(Dataset entries)
------------------------------------

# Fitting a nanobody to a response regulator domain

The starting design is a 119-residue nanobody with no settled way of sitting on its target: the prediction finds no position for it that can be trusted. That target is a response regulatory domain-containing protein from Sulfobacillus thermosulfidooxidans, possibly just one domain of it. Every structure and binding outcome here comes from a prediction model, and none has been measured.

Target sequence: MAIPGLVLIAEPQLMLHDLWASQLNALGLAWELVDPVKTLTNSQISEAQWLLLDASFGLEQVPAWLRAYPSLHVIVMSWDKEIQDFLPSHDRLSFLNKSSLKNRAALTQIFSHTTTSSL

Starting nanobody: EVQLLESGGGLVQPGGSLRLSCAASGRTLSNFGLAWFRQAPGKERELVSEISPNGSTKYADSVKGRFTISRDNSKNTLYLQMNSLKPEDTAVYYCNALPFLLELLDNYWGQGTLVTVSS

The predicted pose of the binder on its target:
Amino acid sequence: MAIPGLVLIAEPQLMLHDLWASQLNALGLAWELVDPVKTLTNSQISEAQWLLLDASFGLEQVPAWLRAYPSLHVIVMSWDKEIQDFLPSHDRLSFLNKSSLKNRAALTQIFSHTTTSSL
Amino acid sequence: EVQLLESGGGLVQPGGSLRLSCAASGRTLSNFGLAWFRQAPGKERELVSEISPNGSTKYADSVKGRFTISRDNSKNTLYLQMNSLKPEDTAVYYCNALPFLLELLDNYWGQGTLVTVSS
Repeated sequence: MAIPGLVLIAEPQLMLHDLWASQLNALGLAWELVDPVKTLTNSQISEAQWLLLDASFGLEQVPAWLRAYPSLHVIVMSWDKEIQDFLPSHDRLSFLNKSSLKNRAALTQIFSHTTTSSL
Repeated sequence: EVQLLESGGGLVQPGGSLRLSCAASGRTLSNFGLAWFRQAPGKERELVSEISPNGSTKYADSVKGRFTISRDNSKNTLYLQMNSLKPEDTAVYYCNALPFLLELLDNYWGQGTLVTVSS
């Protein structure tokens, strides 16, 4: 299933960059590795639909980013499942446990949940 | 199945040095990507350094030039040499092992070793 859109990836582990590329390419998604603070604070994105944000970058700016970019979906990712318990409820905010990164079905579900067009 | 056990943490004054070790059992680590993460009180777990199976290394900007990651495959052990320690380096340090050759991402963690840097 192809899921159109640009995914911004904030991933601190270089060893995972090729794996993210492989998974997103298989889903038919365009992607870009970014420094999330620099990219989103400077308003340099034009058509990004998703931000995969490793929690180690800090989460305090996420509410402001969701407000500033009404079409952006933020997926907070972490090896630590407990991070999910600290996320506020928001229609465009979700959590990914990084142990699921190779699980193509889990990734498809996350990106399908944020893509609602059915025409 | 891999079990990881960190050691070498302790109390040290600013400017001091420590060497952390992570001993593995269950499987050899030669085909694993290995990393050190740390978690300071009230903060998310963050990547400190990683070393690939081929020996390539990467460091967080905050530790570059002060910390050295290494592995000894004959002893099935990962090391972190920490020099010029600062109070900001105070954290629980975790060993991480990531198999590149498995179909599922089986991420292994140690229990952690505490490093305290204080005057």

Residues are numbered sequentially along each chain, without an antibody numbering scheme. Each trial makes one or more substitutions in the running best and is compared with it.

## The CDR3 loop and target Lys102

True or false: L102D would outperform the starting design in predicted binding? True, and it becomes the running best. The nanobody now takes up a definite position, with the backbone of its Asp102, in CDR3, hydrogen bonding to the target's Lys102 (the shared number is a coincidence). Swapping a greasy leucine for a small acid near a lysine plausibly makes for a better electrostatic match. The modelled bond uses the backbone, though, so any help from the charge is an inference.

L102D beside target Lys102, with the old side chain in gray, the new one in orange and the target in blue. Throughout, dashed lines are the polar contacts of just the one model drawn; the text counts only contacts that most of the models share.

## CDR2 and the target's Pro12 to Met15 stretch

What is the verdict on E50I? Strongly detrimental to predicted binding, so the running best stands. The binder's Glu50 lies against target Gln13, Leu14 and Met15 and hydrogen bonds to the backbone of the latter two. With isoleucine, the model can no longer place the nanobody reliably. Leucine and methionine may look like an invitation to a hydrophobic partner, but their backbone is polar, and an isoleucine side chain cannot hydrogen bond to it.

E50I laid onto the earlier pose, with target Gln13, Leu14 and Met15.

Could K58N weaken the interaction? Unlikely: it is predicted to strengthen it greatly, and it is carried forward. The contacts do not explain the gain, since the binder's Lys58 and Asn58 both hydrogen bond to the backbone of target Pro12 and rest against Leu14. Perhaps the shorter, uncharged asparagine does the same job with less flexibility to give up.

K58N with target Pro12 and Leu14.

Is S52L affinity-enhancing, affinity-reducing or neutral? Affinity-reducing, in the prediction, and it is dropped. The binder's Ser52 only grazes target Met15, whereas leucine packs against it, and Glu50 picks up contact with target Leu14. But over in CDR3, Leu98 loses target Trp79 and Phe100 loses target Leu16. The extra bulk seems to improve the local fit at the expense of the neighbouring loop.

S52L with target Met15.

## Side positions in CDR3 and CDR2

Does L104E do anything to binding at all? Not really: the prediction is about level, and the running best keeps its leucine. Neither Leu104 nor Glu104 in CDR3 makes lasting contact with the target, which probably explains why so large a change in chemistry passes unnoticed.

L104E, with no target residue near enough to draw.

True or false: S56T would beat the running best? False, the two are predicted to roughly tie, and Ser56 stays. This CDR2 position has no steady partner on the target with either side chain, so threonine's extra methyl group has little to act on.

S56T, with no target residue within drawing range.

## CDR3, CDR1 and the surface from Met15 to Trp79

------------------------------------

WHAT YOU ARE ASKED TO DO —
Beginning at the line with "K58N with target Pro12 and Leu14." and stopping after the line with "S52L with target Met15.", please write out every line of the data above exactly and nothing else.

RESPONSE TO THE TASK —
K58N with target Pro12 and Leu14.

Is S52L affinity-enhancing, affinity-reducing or neutral? Affinity-reducing, in the prediction, and it is dropped. The binder's Ser52 only grazes target Met15, whereas leucine packs against it, and Glu50 picks up contact with target Leu14. But over in CDR3, Leu98 loses target Trp79 and Phe100 loses target Leu16. The extra bulk seems to improve the local fit at the expense of the neighbouring loop.

S52L with target Met15.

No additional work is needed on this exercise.